“祖父!祖父!您醒醒啊!”先前那攔路的年輕人,此刻哪還有半點囂張氣焰,他臉色慘白,褲襠濕了一大片,散發著難聞的氣味。
“天爺啊,是太子殿下!”
“太子殿下怎么會來咱們這兒?”
小竹莊的村民們驚呼,有人難以置信地揉著眼睛,有人則忙不迭地四處張望,似乎想從人群中找出些什么不同尋常的征兆。
“都愣著干什么!還不快給太子殿下磕頭!”還是村里一位年長的老者反應快,他率先跪倒在地,連連叩首。
其余村民這才如夢初醒,紛紛跪倒,口中高呼著“太子殿下萬福金安”。
一時間,場面有些混亂,卻又透著一股難以說的喜悅。
盛禹雪愣怔片刻,才回過神來,他望著蘇臨,心中百感交集。這位氣度不凡的公子,竟是太子殿下,自己先前還……盛禹雪不敢再想下去。
“娘,別愣著了,快給太子殿下磕頭。”他急忙拉著同樣震驚的老母親,就要跪下行禮。
“都起來吧,不必多禮。”蘇臨淡淡開口,聲音雖然不大,卻清晰地傳進了每個人的耳朵里。
孔正清應了一聲,率先起身,他身后的官差也跟著站了起來。
村民們也陸陸續續起身,臉上還殘留著激動和敬畏。
只有吳縣令、景捕頭和那一眾衙役,還跪在地上,一個個低著頭,大氣都不敢喘,生怕一個不小心,就惹惱了這位太子殿下。

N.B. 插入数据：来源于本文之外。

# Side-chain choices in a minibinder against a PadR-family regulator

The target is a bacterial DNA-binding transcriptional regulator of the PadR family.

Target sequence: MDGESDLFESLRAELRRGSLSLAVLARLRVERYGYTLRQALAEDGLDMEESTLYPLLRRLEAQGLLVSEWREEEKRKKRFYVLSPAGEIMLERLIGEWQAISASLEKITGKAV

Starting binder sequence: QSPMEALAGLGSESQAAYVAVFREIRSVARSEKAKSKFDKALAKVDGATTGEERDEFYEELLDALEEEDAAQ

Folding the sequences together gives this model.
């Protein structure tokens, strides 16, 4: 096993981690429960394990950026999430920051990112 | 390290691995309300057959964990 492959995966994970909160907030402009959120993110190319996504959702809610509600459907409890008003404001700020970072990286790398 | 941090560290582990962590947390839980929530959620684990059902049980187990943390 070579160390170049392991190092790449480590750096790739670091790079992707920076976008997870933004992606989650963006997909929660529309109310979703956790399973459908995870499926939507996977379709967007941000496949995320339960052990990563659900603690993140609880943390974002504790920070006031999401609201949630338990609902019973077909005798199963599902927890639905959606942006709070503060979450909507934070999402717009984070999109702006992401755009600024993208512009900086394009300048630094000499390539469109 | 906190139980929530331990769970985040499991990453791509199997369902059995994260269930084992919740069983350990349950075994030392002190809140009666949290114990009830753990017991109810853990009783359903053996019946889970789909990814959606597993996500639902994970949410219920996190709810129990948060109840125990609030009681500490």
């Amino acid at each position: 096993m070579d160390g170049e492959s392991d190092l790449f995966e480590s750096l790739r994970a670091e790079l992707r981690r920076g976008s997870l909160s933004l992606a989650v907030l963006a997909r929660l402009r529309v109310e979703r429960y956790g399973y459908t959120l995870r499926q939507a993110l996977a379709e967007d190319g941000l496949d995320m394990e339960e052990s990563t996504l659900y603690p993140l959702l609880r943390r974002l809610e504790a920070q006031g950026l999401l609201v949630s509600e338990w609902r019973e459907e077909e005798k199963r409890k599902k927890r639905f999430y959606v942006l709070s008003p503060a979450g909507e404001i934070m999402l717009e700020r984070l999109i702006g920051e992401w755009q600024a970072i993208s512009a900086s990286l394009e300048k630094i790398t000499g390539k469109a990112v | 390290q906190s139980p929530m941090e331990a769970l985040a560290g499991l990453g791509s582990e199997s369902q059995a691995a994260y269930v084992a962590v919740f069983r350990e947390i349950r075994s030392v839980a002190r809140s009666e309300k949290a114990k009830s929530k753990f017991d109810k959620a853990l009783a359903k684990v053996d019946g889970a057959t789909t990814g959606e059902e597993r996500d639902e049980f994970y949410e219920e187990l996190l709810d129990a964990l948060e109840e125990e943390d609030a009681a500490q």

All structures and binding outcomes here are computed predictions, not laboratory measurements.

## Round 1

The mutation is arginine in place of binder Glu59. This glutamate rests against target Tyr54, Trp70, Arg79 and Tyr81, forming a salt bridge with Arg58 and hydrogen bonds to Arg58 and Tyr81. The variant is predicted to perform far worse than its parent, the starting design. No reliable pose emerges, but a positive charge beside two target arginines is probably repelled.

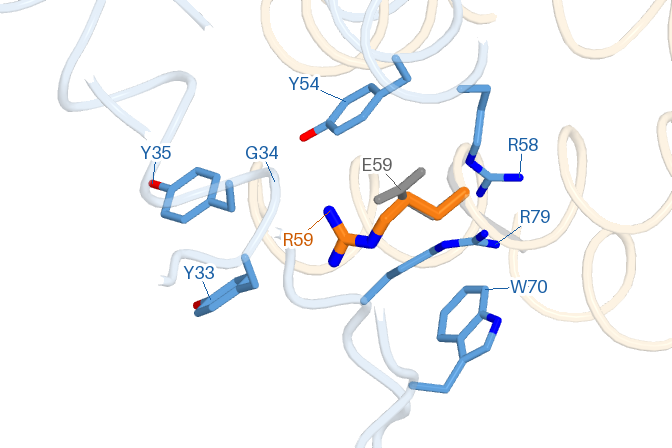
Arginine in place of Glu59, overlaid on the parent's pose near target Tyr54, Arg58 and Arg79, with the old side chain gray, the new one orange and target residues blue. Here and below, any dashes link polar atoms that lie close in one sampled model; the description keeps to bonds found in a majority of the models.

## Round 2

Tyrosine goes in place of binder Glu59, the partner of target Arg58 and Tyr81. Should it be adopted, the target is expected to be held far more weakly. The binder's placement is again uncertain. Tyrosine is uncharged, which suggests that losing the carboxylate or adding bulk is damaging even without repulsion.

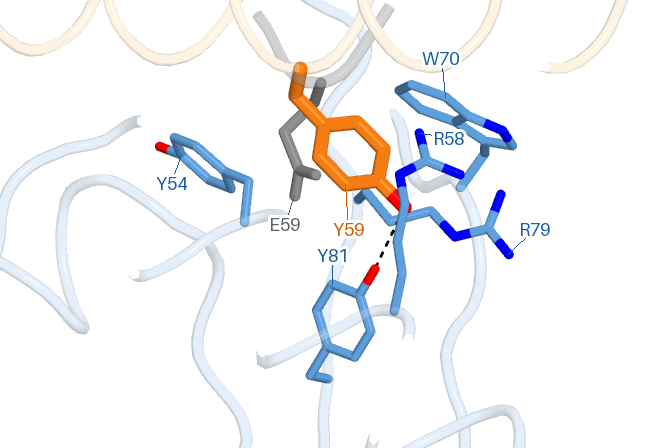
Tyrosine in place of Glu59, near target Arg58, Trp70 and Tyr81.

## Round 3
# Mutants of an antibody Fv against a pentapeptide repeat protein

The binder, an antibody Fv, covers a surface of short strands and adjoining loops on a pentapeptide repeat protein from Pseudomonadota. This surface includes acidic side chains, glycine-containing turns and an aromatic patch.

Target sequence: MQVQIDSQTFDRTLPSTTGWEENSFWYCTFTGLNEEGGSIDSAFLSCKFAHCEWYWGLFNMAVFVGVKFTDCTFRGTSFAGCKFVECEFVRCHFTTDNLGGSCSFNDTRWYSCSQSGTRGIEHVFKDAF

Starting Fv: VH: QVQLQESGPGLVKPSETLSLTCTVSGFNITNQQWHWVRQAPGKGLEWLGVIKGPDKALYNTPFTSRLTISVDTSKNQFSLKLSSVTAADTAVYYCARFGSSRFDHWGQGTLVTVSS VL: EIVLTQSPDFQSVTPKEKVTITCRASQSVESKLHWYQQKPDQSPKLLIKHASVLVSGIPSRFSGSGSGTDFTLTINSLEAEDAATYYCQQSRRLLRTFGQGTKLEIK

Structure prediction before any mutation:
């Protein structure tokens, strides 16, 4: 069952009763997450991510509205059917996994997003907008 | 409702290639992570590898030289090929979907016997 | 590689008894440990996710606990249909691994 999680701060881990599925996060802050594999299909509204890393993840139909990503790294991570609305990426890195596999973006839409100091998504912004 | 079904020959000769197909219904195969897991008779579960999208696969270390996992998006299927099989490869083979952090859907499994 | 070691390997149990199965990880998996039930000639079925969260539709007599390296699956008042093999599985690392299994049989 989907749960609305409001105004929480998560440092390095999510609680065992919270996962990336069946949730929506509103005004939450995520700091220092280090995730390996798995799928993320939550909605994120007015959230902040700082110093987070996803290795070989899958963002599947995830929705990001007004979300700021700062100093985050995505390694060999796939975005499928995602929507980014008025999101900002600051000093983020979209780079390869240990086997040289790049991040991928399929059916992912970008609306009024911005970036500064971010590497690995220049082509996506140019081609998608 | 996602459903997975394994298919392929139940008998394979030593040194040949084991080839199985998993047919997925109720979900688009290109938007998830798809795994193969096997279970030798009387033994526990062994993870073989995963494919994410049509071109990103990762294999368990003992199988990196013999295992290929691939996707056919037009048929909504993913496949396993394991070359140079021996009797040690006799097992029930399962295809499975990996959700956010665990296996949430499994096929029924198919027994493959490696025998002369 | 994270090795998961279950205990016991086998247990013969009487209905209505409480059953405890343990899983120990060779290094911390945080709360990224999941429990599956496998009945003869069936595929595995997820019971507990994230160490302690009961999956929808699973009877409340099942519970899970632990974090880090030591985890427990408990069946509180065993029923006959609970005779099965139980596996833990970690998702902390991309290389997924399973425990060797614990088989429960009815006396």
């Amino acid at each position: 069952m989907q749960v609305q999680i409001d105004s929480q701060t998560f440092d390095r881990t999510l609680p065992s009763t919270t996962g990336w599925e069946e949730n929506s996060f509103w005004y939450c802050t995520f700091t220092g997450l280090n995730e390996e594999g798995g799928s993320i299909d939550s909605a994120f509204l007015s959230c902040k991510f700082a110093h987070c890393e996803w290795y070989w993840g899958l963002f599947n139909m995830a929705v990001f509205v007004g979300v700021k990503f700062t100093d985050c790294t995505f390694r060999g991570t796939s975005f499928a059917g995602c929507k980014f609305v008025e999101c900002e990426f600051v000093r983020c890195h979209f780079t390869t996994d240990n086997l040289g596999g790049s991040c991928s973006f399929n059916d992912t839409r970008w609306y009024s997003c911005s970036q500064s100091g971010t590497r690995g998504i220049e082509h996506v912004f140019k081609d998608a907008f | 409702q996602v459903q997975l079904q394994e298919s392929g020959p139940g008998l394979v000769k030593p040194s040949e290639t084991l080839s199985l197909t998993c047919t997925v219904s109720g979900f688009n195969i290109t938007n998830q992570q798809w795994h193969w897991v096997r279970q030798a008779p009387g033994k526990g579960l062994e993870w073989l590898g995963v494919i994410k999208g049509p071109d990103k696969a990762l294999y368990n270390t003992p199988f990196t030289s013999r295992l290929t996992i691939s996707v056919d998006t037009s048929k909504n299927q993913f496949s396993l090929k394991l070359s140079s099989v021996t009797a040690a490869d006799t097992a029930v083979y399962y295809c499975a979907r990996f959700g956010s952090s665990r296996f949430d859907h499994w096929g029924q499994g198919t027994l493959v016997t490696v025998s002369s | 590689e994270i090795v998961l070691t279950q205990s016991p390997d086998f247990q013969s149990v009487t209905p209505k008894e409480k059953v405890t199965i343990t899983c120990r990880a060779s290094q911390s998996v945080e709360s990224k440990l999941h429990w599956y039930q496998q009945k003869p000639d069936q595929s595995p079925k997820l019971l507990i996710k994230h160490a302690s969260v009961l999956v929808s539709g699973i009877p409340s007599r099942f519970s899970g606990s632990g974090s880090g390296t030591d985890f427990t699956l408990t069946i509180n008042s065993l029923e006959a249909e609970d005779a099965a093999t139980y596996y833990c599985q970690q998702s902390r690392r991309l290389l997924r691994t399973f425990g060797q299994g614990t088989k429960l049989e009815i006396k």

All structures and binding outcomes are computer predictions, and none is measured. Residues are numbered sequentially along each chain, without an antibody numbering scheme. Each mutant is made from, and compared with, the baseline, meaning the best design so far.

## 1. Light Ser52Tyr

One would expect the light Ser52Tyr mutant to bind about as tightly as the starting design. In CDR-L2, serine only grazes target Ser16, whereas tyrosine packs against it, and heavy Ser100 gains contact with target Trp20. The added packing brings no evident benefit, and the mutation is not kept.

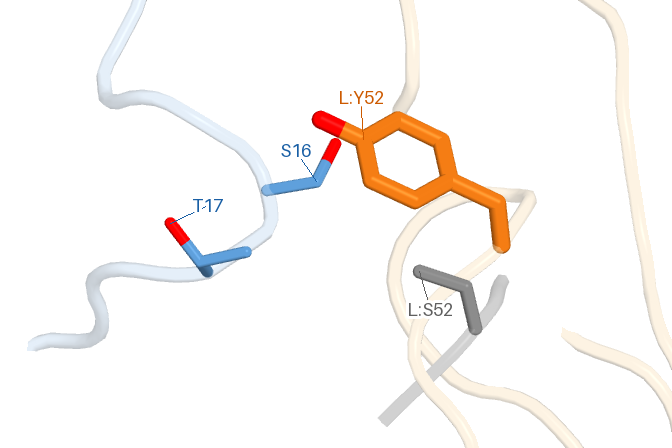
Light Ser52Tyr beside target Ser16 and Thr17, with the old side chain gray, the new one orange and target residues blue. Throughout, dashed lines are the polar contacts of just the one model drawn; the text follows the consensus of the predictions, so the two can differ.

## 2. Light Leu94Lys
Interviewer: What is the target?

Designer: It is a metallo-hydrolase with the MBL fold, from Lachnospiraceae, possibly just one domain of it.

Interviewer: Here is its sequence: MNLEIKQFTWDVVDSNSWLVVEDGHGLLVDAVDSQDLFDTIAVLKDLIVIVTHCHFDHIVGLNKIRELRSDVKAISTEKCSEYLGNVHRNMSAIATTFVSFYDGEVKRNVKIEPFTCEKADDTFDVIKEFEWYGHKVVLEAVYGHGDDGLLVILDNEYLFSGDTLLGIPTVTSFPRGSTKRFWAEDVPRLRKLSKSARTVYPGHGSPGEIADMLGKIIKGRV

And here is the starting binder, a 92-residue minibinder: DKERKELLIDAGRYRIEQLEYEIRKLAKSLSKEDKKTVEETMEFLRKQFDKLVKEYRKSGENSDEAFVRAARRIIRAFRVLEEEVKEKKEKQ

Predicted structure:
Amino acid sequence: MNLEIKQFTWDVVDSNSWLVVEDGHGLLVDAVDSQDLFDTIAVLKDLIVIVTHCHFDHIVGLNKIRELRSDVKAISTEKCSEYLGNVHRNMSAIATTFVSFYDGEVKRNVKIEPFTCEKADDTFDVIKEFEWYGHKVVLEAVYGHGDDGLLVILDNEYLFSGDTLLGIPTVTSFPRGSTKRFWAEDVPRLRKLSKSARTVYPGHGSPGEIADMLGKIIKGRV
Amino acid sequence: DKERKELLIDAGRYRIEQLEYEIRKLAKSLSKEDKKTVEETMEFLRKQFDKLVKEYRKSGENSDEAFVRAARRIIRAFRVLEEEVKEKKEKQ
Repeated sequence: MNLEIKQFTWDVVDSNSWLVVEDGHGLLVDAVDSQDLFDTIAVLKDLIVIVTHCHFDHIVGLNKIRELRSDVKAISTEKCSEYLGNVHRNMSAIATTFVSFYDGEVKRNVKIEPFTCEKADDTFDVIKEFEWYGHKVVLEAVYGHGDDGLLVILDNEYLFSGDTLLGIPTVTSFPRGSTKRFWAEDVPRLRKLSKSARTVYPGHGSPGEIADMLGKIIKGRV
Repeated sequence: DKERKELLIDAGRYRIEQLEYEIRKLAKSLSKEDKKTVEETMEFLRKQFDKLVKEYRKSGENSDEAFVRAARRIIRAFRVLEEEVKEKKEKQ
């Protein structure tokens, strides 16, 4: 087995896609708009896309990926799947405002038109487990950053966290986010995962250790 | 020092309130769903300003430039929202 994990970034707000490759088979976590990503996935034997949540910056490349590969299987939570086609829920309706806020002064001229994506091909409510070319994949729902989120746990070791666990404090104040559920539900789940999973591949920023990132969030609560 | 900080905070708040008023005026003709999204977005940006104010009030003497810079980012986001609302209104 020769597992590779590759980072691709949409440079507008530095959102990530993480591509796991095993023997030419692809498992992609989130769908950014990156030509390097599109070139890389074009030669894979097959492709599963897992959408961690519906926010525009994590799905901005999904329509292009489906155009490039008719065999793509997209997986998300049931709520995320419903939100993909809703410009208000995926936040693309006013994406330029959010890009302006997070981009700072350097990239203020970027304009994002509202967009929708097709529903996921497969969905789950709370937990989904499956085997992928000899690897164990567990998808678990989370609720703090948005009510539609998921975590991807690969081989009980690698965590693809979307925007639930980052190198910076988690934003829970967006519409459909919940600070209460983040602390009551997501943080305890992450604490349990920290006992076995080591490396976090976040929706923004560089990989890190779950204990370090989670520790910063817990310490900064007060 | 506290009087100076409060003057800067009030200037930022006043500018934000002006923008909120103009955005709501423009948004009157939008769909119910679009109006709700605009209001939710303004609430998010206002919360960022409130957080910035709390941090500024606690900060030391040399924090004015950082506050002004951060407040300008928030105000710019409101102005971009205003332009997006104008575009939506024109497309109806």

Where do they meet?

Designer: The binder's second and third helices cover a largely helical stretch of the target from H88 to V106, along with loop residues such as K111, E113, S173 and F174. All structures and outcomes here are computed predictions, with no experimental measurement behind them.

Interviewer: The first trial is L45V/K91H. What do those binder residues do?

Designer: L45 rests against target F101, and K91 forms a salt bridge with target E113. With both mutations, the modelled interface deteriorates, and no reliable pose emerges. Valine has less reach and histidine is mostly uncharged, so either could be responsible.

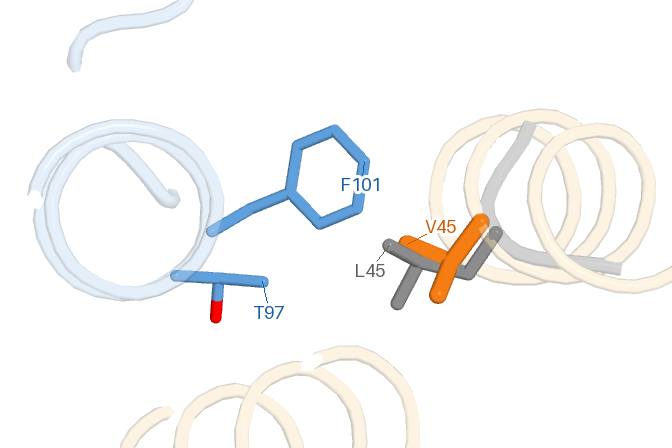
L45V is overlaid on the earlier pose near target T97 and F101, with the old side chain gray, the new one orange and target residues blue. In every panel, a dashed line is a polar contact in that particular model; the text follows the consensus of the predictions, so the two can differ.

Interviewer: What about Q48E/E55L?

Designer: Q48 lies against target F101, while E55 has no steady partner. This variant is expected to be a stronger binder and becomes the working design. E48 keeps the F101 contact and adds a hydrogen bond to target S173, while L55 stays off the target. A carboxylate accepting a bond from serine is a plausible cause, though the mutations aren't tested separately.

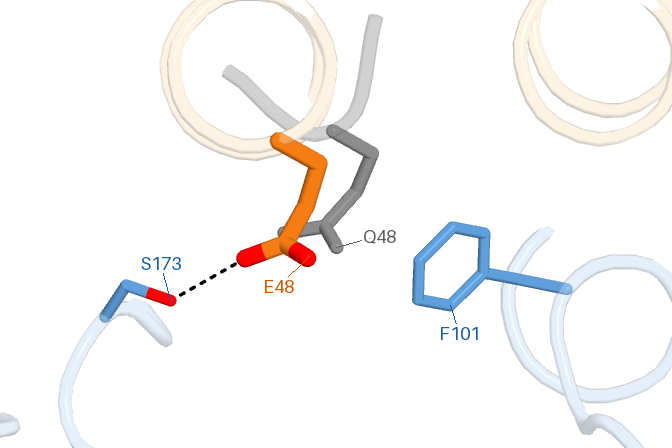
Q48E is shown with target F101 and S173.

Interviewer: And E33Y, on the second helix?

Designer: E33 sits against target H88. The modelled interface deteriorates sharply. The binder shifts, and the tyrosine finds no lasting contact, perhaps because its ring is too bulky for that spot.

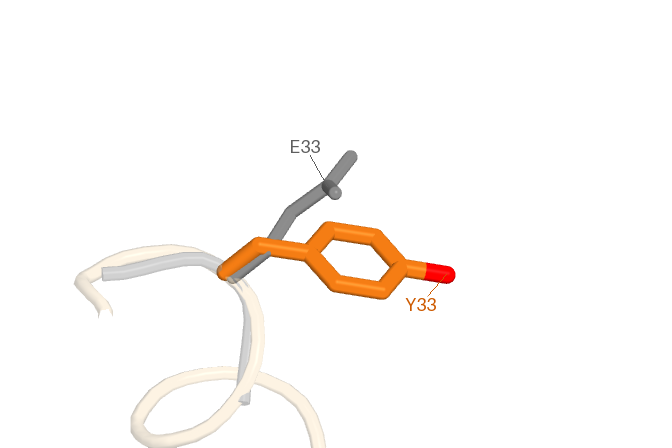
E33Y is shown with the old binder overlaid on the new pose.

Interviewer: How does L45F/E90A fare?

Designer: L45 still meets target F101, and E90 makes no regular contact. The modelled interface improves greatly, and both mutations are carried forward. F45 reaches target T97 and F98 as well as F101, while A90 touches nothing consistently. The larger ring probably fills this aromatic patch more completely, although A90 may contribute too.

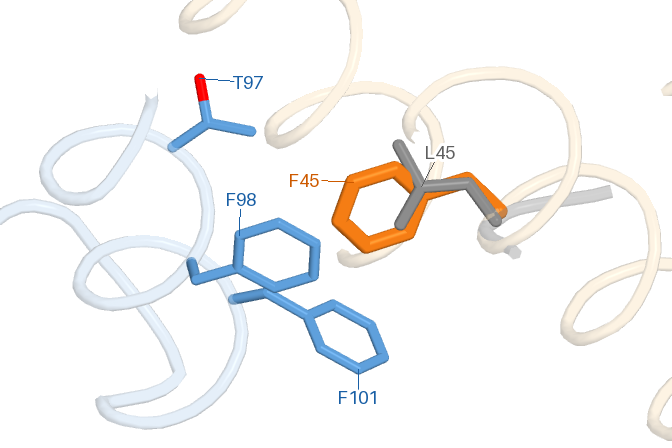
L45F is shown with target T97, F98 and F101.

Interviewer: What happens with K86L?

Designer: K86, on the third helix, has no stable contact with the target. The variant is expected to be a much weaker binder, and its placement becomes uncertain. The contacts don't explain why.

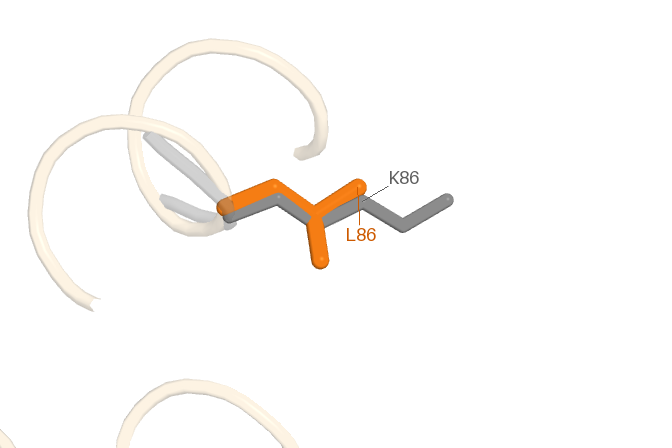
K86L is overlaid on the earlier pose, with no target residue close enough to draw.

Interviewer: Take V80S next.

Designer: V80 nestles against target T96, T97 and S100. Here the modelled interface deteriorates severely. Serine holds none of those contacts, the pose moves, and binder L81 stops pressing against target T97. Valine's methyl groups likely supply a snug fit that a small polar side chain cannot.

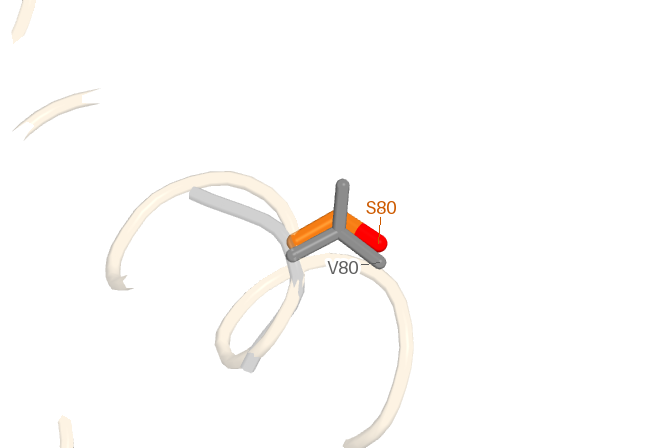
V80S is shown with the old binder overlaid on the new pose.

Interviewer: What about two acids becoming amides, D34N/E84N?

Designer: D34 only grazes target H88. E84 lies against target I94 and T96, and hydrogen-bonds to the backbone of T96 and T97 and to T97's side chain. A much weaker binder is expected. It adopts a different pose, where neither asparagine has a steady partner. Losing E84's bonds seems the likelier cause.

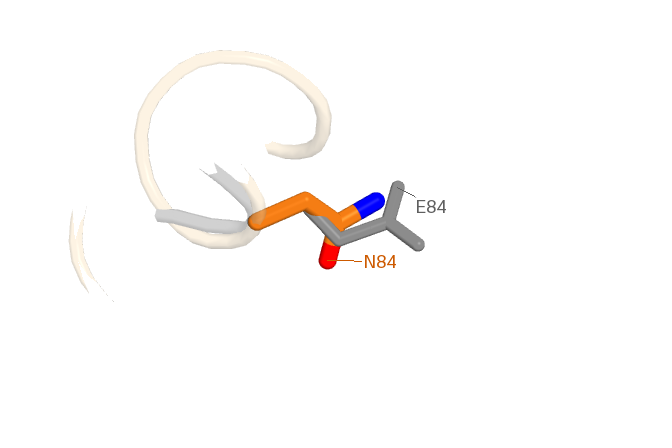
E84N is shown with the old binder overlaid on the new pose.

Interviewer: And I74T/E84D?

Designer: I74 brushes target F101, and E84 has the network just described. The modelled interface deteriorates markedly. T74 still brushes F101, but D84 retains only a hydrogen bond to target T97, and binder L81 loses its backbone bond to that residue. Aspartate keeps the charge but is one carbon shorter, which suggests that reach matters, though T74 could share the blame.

“怎么,不說話了?”蘇臨緩緩起身,走到吳縣令面前,每一步都像踩在吳縣令的心尖上。
“剛才不是挺能說的嗎?”蘇臨居高臨下地看著他,聲音里帶著一絲戲謔。
吳縣令只覺得一股寒意從腳底直竄頭頂,他顫聲道:“殿下……臣……臣有眼不識泰山……”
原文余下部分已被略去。